I made brown rice last night.  At our house, my husband and I try to have lots of basic ingredients so we can throw things together to eat.  Beans, rice, etc. are good things to make ahead.  This morning, as a break from the ubiquitous oatmeal, I put into one of our thrift shop Creuset pans a couple cups of cooked brown rice, and maybe a half cup of milk, plus some maple syrup and nutmeg.   (I am not name-dropping Creuset to be pretentious, but because I adore these pans.  They are really expensive, but you can find them discounted or used, and even at retail, they are probably worth their price if you consider cost per use.  They are heavy and non-sticky, and also very beautiful.  I used the little yellow one, in this case, if you need me to paint more of a picture.)

I brought the stuff in the little yellow pan to a slow heat, actually slower than I had planned…I was getting impatient; time was passing and soon we’d be late for the day.  But then it started to warm, and heat, and I stirred it a bit, and it got very creamy.  I didn’t taste it, and thought I’d added too much maple syrup, and perhaps it could have used a little less, but it was so delicious that I’m thinking it is the new comfort food for brutally cold mornings.  I might have to go make some more now, in fact.  It was THAT GOOD.

And that basic recipe sings for more improvisation: cinnamon, honey, nuts, candied ginger, other aromatic and certainly savory spices, cheese, and so on.  Let me know if you try it, and what new variations you invent!

Bon appetit!

Things I’ve learned from not getting a publishing contract

I’m incredibly sad and disappointed to report that I’ve not been able to reach an agreement on the contract with the publisher who last year accepted my novel, The Watery Girl.

So the deal is off.

Aside from the encroaching self-doubt, which is always around (and sometimes latent), I’m sure I’ll find another publisher eventually.  Meanwhile, I will keep working on the mess-in-progress [update: the manuscript formerly known as “the mess-in-progress” is my novel, The Eight Mile Suspended Carnival].

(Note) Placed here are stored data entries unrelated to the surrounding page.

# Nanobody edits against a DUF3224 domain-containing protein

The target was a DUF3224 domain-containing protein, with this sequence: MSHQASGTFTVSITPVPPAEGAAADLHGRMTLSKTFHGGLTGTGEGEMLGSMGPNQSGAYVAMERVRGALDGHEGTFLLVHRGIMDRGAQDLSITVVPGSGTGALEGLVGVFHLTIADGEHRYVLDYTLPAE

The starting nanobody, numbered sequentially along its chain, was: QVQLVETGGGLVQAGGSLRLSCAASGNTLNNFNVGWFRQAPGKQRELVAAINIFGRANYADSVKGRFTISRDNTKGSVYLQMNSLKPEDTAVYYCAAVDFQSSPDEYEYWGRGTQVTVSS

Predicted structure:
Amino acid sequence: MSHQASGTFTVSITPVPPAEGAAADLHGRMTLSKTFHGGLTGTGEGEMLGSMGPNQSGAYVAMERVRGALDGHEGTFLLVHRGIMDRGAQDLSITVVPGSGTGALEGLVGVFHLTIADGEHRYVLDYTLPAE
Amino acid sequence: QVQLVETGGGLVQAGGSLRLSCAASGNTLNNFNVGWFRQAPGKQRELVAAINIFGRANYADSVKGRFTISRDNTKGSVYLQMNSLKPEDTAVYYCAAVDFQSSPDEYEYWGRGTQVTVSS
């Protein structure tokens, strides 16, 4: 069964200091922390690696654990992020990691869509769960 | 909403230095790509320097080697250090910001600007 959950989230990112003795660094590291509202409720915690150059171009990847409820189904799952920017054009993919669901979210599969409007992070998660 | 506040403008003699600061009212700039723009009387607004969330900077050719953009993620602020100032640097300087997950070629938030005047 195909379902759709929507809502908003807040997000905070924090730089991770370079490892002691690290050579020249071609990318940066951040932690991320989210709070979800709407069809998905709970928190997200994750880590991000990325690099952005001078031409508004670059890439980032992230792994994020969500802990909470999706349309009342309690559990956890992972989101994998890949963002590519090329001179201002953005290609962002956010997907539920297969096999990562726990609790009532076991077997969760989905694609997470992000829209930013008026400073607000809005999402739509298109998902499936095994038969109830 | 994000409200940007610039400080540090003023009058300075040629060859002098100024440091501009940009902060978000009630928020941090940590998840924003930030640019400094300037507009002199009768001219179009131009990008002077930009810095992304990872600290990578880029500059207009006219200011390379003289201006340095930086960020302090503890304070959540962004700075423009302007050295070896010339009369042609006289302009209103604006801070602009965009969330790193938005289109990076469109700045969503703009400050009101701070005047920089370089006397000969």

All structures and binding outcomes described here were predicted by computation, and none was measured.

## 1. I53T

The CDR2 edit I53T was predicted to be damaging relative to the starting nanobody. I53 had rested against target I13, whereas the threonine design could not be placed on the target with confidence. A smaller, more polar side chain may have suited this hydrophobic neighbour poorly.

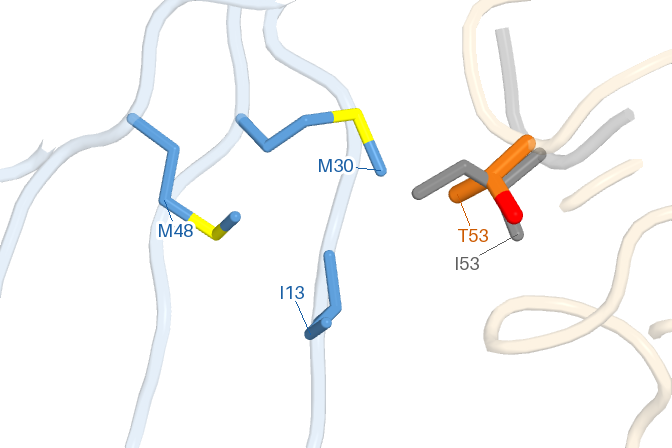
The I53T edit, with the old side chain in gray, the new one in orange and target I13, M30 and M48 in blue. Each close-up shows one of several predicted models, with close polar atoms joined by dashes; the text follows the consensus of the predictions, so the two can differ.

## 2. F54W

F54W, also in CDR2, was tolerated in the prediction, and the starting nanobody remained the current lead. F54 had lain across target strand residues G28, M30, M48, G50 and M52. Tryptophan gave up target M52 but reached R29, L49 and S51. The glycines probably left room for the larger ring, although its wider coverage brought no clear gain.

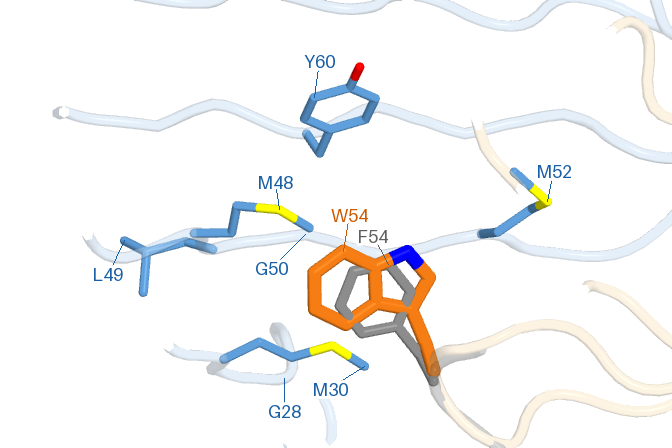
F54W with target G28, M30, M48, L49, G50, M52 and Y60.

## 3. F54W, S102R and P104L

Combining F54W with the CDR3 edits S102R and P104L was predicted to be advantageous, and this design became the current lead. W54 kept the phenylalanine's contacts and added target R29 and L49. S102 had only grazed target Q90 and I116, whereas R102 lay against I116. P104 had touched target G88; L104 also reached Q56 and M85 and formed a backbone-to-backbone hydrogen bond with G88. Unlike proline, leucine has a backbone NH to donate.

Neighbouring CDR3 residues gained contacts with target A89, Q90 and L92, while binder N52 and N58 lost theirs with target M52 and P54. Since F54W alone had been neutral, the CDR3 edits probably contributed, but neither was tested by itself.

When getting rejections from agents and publishers, my practice has been to allow myself anywhere from a few minutes to a day of self-pity.  It will take a bit longer to get over this one.  They accepted my novel more than a year ago, so the process of getting a contract and then negotiating has taken awhile.  If I can take a large view of it, this is for the best, but right now, it’s painful.

Here are a few things I have learned about how to navigate this terrain, in no particular order:

1) Talk to other writers and people who have been through this before.  Don’t be shy to ask questions.  Depend on (and thank) those people who offer smart advice.

2) Don’t announce anything until you have a signed contract.

3) Don’t sign a contract you’re not comfortable with–even when not signing leads to more delays and disappointments.  If you don’t have an agent, hire a professional to look over a contract before you sign it.

4) Be as dispassionate as you can about these negotiations.  Like buying a house, remember it’s a business transaction.  (This is difficult, because it is the nature of creative people to love what we create, so the risk of hurt is very close.)

5) There are no proper emoticons for certain kinds of disappointment.

6) Looking into the shadowy places can be terrifying, but is crucial to the evolution of an artist.

I know I have plenty more publishable words and stories in me.  Though I entertained the thought for a few minutes last night, I won’t let this make me quit writing.

As my wise mentor, Jim Krusoe, would say, “Onward.”